[What you should do]
Extract all of the data and reproduce it precisely.

[Provided data]

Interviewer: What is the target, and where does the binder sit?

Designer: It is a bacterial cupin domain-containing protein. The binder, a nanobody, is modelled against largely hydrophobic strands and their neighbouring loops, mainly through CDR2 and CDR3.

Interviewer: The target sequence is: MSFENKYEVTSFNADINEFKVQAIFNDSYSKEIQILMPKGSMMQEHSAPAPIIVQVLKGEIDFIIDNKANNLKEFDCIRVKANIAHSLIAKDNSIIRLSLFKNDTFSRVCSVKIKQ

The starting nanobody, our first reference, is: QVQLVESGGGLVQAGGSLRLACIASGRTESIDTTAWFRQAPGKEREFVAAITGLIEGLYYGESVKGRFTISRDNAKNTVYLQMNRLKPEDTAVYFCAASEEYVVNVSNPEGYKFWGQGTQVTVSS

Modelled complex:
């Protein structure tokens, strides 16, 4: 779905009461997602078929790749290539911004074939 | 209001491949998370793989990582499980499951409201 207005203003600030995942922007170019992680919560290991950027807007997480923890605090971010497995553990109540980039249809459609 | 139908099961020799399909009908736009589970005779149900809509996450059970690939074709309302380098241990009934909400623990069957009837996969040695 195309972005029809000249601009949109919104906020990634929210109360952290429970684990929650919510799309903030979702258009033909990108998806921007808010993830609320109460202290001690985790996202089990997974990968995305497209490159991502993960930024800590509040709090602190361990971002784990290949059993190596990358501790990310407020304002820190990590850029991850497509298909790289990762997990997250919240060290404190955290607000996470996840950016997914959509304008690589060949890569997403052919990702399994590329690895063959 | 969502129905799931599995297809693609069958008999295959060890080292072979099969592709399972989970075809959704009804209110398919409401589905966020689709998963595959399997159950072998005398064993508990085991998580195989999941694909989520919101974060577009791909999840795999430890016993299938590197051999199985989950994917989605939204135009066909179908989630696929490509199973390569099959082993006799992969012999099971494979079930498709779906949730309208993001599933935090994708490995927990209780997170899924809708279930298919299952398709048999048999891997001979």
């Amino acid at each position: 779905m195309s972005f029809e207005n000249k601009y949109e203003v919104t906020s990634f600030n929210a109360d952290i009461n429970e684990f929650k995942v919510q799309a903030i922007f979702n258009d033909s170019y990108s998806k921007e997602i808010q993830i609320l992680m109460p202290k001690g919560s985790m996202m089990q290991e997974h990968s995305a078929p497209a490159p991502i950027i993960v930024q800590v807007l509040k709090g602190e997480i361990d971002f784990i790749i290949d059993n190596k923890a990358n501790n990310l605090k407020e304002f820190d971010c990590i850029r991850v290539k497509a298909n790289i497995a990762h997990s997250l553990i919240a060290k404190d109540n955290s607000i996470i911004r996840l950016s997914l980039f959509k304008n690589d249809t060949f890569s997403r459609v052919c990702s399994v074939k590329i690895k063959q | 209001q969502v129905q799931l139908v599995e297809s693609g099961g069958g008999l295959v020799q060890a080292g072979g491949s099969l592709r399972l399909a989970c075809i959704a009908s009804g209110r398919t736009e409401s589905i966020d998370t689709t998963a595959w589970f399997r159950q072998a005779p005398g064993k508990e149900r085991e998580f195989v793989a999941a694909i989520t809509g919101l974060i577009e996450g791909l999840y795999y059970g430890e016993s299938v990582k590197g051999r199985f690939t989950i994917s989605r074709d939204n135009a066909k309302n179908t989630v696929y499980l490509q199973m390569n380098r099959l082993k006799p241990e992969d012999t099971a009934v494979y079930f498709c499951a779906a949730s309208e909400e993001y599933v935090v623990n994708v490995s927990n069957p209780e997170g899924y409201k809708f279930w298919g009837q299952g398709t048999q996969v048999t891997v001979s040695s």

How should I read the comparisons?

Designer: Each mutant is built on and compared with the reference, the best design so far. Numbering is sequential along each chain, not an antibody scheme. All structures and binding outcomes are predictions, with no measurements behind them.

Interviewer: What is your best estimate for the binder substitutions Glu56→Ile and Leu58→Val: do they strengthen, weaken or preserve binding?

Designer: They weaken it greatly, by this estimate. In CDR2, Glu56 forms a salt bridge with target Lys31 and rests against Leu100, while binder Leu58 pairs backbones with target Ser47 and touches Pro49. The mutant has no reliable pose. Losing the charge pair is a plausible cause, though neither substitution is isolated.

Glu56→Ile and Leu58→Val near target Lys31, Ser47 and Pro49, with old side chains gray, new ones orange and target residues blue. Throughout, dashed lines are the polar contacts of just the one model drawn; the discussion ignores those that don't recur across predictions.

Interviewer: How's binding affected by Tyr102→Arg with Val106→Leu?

[Solution to the exercise]
Interviewer: What is the target, and where does the binder sit?

Designer: It is a bacterial cupin domain-containing protein. The binder, a nanobody, is modelled against largely hydrophobic strands and their neighbouring loops, mainly through CDR2 and CDR3.

Interviewer: The target sequence is: MSFENKYEVTSFNADINEFKVQAIFNDSYSKEIQILMPKGSMMQEHSAPAPIIVQVLKGEIDFIIDNKANNLKEFDCIRVKANIAHSLIAKDNSIIRLSLFKNDTFSRVCSVKIKQ

The starting nanobody, our first reference, is: QVQLVESGGGLVQAGGSLRLACIASGRTESIDTTAWFRQAPGKEREFVAAITGLIEGLYYGESVKGRFTISRDNAKNTVYLQMNRLKPEDTAVYFCAASEEYVVNVSNPEGYKFWGQGTQVTVSS

Modelled complex:
């Protein structure tokens, strides 16, 4: 779905009461997602078929790749290539911004074939 | 209001491949998370793989990582499980499951409201 207005203003600030995942922007170019992680919560290991950027807007997480923890605090971010497995553990109540980039249809459609 | 139908099961020799399909009908736009589970005779149900809509996450059970690939074709309302380098241990009934909400623990069957009837996969040695 195309972005029809000249601009949109919104906020990634929210109360952290429970684990929650919510799309903030979702258009033909990108998806921007808010993830609320109460202290001690985790996202089990997974990968995305497209490159991502993960930024800590509040709090602190361990971002784990290949059993190596990358501790990310407020304002820190990590850029991850497509298909790289990762997990997250919240060290404190955290607000996470996840950016997914959509304008690589060949890569997403052919990702399994590329690895063959 | 969502129905799931599995297809693609069958008999295959060890080292072979099969592709399972989970075809959704009804209110398919409401589905966020689709998963595959399997159950072998005398064993508990085991998580195989999941694909989520919101974060577009791909999840795999430890016993299938590197051999199985989950994917989605939204135009066909179908989630696929490509199973390569099959082993006799992969012999099971494979079930498709779906949730309208993001599933935090994708490995927990209780997170899924809708279930298919299952398709048999048999891997001979």
């Amino acid at each position: 779905m195309s972005f029809e207005n000249k601009y949109e203003v919104t906020s990634f600030n929210a109360d952290i009461n429970e684990f929650k995942v919510q799309a903030i922007f979702n258009d033909s170019y990108s998806k921007e997602i808010q993830i609320l992680m109460p202290k001690g919560s985790m996202m089990q290991e997974h990968s995305a078929p497209a490159p991502i950027i993960v930024q800590v807007l509040k709090g602190e997480i361990d971002f784990i790749i290949d059993n190596k923890a990358n501790n990310l605090k407020e304002f820190d971010c990590i850029r991850v290539k497509a298909n790289i497995a990762h997990s997250l553990i919240a060290k404190d109540n955290s607000i996470i911004r996840l950016s997914l980039f959509k304008n690589d249809t060949f890569s997403r459609v052919c990702s399994v074939k590329i690895k063959q | 209001q969502v129905q799931l139908v599995e297809s693609g099961g069958g008999l295959v020799q060890a080292g072979g491949s099969l592709r399972l399909a989970c075809i959704a009908s009804g209110r398919t736009e409401s589905i966020d998370t689709t998963a595959w589970f399997r159950q072998a005779p005398g064993k508990e149900r085991e998580f195989v793989a999941a694909i989520t809509g919101l974060i577009e996450g791909l999840y795999y059970g430890e016993s299938v990582k590197g051999r199985f690939t989950i994917s989605r074709d939204n135009a066909k309302n179908t989630v696929y499980l490509q199973m390569n380098r099959l082993k006799p241990e992969d012999t099971a009934v494979y079930f498709c499951a779906a949730s309208e909400e993001y599933v935090v623990n994708v490995s927990n069957p209780e997170g899924y409201k809708f279930w298919g009837q299952g398709t048999q996969v048999t891997v001979s040695s």

How should I read the comparisons?

Designer: Each mutant is built on and compared with the reference, the best design so far. Numbering is sequential along each chain, not an antibody scheme. All structures and binding outcomes are predictions, with no measurements behind them.

Interviewer: What is your best estimate for the binder substitutions Glu56→Ile and Leu58→Val: do they strengthen, weaken or preserve binding?

Designer: They weaken it greatly, by this estimate. In CDR2, Glu56 forms a salt bridge with target Lys31 and rests against Leu100, while binder Leu58 pairs backbones with target Ser47 and touches Pro49. The mutant has no reliable pose. Losing the charge pair is a plausible cause, though neither substitution is isolated.

Glu56→Ile and Leu58→Val near target Lys31, Ser47 and Pro49, with old side chains gray, new ones orange and target residues blue. Throughout, dashed lines are the polar contacts of just the one model drawn; the discussion ignores those that don't recur across predictions.

Interviewer: How's binding affected by Tyr102→Arg with Val106→Leu?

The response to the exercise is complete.